The French government is accelerating the rhythm in response to the commercial war. Before a public finance conference at the Prime Minister’s office, scheduled for April 15, Economy Minister Eric Lombard announced in a televised interview on TF1 on Wednesday, April 9, that the 2025 growth forecast of France had been reviewed downward, only a few hours after the New Tariffs entered into force and the last about Donald Trump on the subject. “Taking into account uncertainties,” the prognosis has been reduced from 0.9%, the figure of the 2025 budget, 0.7%. This scenario is aligned with the latest economic projections of the Central Bank of France, the Bank of France.
The review announced by Lombard did not go as far as the one that the prime minister recently hinted: François Bayrou estimated, in an interview with the newspaper Le Parisien On April 5, that the commercial war would cost France 0.5 growth points. If this figure had echoed the bones by the Minister of Economy, the 2025 growth prediction would therefore be 0.4% today, not 0.7%.

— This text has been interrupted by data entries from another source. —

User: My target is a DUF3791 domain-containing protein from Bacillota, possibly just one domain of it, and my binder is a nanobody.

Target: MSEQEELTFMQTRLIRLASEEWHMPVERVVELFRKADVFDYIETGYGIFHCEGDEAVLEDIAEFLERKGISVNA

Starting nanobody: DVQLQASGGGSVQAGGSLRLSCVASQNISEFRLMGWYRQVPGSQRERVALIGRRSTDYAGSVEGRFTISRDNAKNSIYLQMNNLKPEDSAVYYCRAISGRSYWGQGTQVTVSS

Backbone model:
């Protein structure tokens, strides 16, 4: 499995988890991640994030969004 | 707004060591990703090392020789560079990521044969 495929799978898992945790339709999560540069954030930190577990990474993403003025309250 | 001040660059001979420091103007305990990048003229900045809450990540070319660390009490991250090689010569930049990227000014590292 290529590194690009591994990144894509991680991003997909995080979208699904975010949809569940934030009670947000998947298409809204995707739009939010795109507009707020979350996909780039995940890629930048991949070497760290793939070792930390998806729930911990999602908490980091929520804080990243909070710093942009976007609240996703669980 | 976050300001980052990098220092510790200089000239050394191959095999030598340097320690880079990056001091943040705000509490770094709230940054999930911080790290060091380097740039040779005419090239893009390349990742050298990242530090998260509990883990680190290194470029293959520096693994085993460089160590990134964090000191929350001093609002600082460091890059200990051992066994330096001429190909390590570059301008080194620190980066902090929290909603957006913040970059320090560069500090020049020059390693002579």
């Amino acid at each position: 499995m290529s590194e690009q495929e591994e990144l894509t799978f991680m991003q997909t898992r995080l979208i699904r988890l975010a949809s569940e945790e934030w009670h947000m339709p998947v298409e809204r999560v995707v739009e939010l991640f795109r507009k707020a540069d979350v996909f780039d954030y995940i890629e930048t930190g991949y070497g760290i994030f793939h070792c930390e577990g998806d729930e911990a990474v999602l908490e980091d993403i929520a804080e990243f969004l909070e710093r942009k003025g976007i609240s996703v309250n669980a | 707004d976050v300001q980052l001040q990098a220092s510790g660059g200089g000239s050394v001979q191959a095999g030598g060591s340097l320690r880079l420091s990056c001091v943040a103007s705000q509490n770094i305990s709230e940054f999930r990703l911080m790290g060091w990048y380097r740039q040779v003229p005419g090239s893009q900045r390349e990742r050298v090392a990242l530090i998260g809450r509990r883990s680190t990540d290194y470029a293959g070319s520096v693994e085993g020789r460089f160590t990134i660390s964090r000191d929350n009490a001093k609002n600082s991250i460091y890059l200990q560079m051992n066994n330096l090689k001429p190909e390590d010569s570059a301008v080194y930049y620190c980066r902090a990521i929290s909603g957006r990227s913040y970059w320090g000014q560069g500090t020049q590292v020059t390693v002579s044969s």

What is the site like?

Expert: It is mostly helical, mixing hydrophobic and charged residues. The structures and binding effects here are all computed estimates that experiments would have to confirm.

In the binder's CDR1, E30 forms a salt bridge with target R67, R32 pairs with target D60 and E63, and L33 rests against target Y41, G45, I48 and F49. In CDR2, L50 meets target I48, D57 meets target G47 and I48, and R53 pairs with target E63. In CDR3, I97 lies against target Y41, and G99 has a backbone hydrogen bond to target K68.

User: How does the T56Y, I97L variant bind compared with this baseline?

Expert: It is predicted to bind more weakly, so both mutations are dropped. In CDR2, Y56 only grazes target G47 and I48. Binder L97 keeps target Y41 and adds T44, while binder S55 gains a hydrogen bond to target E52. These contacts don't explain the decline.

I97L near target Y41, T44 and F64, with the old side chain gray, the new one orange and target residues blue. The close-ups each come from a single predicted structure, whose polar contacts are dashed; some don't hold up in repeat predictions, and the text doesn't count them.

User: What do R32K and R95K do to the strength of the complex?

Less pessimistic than the office of the Prime Minister, the Ministry of Economy also seems more optimistic than the French Economic Observatory (OFCE). In its forecasts published on April 9, the Observatory anticipated only a growth of 0.5% for the country in 2025, before returning to 1.1% in 2026. In its previous forecasts, which dates back to the fall, the often expected 0.8% Grott in 2025. Italy, which is much more vulnerable to the US measures that France, folded to half 2025 to 0.6% on Wednesday.